The House passed the act 345-75--but then federal judge Nina Gershon ruled the legislation unconstitutional and barred Congress from enforcing the funding ban. Too late: ACORN was dead, killed by attackers on the right who had been trying to bring it down for years.

"O'Keefe and Giles targeted ACORN not to expose any bad advice being doled out by ACORN staffers," writes John Atlas in Seeds of Change, a comprehensive history of the group, "but for the same reason the political right did it: to put an end to its massive voter-registration that brought out poor African Americans and Latinos to vote against Republicans."

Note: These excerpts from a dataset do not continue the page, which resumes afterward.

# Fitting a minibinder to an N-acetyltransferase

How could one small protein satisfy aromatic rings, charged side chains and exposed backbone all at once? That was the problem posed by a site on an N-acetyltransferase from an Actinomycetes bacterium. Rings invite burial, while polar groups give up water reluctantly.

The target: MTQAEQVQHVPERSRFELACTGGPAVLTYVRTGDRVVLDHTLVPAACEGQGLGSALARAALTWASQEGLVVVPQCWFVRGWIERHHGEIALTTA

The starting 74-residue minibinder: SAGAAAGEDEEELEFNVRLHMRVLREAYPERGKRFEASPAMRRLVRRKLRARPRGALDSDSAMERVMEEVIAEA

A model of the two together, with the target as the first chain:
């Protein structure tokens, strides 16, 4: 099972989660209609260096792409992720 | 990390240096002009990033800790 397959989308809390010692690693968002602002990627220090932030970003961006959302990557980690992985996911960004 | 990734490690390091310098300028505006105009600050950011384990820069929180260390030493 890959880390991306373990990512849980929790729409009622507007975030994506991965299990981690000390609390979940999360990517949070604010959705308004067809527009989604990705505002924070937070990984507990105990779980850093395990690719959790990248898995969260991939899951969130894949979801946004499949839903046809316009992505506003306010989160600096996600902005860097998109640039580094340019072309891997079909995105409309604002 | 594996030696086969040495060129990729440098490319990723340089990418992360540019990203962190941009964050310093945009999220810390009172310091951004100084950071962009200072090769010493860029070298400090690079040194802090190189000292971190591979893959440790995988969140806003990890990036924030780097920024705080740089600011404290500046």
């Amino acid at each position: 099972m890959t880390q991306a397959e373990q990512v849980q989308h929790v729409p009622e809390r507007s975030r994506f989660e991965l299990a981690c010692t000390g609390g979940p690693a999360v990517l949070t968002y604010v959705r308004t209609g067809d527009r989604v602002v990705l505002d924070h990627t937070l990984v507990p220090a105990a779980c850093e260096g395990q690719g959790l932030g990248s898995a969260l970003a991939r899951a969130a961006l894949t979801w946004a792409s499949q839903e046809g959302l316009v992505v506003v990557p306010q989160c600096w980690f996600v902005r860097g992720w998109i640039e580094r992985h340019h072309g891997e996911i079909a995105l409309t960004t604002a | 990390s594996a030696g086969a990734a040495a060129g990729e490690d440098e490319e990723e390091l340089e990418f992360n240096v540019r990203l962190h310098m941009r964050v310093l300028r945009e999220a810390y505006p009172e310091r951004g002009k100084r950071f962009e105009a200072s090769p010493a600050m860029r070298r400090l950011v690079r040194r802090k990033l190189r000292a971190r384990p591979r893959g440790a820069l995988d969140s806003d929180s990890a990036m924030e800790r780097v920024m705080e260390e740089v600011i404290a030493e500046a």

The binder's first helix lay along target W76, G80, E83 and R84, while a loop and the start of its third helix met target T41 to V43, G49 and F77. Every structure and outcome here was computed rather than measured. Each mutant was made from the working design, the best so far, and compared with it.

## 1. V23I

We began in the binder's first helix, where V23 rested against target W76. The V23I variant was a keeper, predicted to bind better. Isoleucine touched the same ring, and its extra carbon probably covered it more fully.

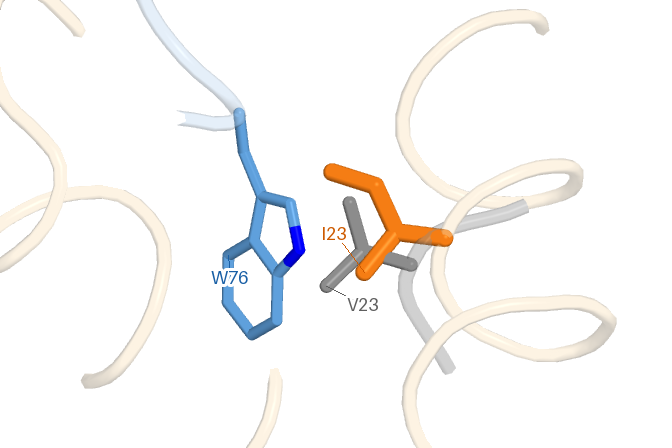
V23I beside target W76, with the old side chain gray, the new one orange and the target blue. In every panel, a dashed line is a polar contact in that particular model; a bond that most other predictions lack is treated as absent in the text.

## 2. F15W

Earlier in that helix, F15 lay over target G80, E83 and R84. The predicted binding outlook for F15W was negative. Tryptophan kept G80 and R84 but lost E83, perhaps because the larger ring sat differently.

This is subjective statement to be sure, but it's one supported by evidence, including evidence of O'Keefe's malfeasance and mendacity--and Breitbart's abetting of it. And it also explains their attacks on NPR, that bastion of liberalism and alleged big-government love.

Over its 40 years of community organizing and direct service to low-income people, ACORN staffers did commit genuine transgressions; some folks broke the law. The embezzlement of $1 million by the brother of founder and chief organizer Wade Rathke comes to mind. ACORN's leadership covered it up, but it also forced the Rathke family to sign an "enforceable restitution agreement" to recover the money. Atlas and many others noted that after the scandal, ACORN instituted internal controls to prevent embezzlement and began commissioning independent investigations into incidents of apparent misconduct immediately.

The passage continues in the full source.